Best way to approach binary segmentation with multilabel mask

Hi all. Is there a way in fastai v2 to ‘group’ labels using SegmentationDataLoaders so that it will fit a binary segmentation unet?
I have some masks that I wanted to test that seem like they were created using a gradiented masking tool, which has resulted in pixel values ranging between 0 to 255 rather than being either 0 or 255. Rather than recreating the masks, I was wondering if there was a way to edit the masks using DataLoaders in Fastai V2.

I am aware that usually if you have values of 0 or 255 rather than 0 or 1 you can edit the MaskBlock to include IntToFloatTensor(div_mask = 255) to divide by 255 resulting in values that are 0 or 1, like so:

def MaskBlock(codes=None):
"A TransformBlock for segmentation masks, potentially with codes"
return TransformBlock(type_tfms=PILMask.create, item_tfms=AddMaskCodes(codes=codes), batch_tfms=IntToFloatTensor(div_mask = 255))
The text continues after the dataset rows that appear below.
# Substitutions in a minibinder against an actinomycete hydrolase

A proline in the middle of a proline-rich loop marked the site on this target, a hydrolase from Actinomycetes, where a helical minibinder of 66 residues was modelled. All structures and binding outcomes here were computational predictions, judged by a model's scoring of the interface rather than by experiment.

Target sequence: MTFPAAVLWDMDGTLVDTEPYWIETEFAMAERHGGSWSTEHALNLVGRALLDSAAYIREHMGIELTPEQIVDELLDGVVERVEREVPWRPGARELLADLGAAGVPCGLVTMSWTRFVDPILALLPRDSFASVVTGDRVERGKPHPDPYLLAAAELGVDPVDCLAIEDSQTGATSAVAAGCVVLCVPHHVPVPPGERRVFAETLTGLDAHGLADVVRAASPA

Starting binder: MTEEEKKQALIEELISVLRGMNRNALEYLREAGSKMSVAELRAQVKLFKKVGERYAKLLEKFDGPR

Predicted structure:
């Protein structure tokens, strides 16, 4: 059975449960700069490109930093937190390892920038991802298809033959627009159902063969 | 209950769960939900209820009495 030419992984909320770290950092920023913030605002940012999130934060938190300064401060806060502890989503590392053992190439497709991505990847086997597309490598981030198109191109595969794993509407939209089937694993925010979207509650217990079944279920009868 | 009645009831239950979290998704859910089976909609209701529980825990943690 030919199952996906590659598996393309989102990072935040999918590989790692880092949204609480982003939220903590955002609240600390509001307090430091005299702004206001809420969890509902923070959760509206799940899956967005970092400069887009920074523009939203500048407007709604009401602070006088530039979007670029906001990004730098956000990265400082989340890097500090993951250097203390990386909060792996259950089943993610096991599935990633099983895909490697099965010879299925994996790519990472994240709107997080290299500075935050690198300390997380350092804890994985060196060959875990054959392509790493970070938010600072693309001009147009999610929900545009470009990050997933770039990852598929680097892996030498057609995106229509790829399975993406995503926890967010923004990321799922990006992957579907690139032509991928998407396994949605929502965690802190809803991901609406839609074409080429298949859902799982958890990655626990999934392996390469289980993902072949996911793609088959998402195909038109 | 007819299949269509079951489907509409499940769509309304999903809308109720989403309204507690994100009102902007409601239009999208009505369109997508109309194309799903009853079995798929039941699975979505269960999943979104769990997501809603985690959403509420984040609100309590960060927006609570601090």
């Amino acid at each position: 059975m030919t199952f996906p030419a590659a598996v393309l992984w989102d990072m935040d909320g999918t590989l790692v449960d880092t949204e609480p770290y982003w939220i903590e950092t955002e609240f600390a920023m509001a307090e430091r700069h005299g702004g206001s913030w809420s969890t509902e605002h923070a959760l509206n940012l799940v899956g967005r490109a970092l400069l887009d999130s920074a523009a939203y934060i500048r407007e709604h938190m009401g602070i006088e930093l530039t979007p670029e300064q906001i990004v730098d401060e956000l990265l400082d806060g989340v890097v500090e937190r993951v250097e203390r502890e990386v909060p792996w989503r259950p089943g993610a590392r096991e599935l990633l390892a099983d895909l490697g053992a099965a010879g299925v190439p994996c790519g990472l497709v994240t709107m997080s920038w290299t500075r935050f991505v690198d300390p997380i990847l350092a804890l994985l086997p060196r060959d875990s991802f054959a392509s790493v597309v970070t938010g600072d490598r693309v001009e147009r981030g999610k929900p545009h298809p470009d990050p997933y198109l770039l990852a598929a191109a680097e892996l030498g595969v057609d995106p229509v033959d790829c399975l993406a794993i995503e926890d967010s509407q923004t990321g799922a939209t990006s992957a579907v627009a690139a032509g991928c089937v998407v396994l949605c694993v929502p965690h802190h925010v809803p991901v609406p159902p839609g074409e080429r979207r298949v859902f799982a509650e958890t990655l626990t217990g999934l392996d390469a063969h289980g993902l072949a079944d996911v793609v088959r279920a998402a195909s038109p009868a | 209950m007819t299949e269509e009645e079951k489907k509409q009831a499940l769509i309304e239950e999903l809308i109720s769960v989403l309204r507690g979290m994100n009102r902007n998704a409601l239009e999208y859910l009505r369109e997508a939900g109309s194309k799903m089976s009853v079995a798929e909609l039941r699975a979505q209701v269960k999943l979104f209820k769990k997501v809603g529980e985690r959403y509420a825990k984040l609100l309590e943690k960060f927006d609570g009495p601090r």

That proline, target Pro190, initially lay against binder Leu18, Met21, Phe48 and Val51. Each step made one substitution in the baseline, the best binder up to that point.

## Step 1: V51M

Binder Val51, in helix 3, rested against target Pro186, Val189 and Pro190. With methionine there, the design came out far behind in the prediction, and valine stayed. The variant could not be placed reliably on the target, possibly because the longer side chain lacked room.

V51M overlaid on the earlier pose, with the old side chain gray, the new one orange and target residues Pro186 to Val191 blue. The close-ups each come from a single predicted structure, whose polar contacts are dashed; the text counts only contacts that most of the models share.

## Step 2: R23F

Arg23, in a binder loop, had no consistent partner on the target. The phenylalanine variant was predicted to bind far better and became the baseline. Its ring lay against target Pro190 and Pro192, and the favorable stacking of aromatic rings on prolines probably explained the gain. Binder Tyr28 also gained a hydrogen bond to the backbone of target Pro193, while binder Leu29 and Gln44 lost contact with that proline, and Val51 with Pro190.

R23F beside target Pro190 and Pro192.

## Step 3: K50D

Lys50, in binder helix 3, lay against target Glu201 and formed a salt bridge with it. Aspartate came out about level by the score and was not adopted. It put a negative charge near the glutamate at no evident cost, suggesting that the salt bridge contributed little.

However, when I add this line prior to my SegmentationDataLoaders, when I show_batch() the mask is missing. I was also messing around changing div_mask to 2, which on show_batch() results in the mask result I am looking for but crashes when I try to train the model as the number of codes doesn’t match with the number of pixel values available.

I also tried rewriting the IntToFloatTensor class but even running this class without changes anything results in the actual image to disappear on show_batch() - I assume it is affecting a similarly named class for the images.

I am assuming the best approach would be to convert eg. all values above 200 into ‘1’ and all values below into ‘0’ so that the masks would work in a binary segmentation model. I am aware you could do it using SegmentationItemList in V1 of Fastai, but what would be the best way to approach this in V2?

Thank you very much for your help!

I think the better approach is make your own custom block.
It is pretty straight forward, and probably you will need to make a custom Transform to format you masks.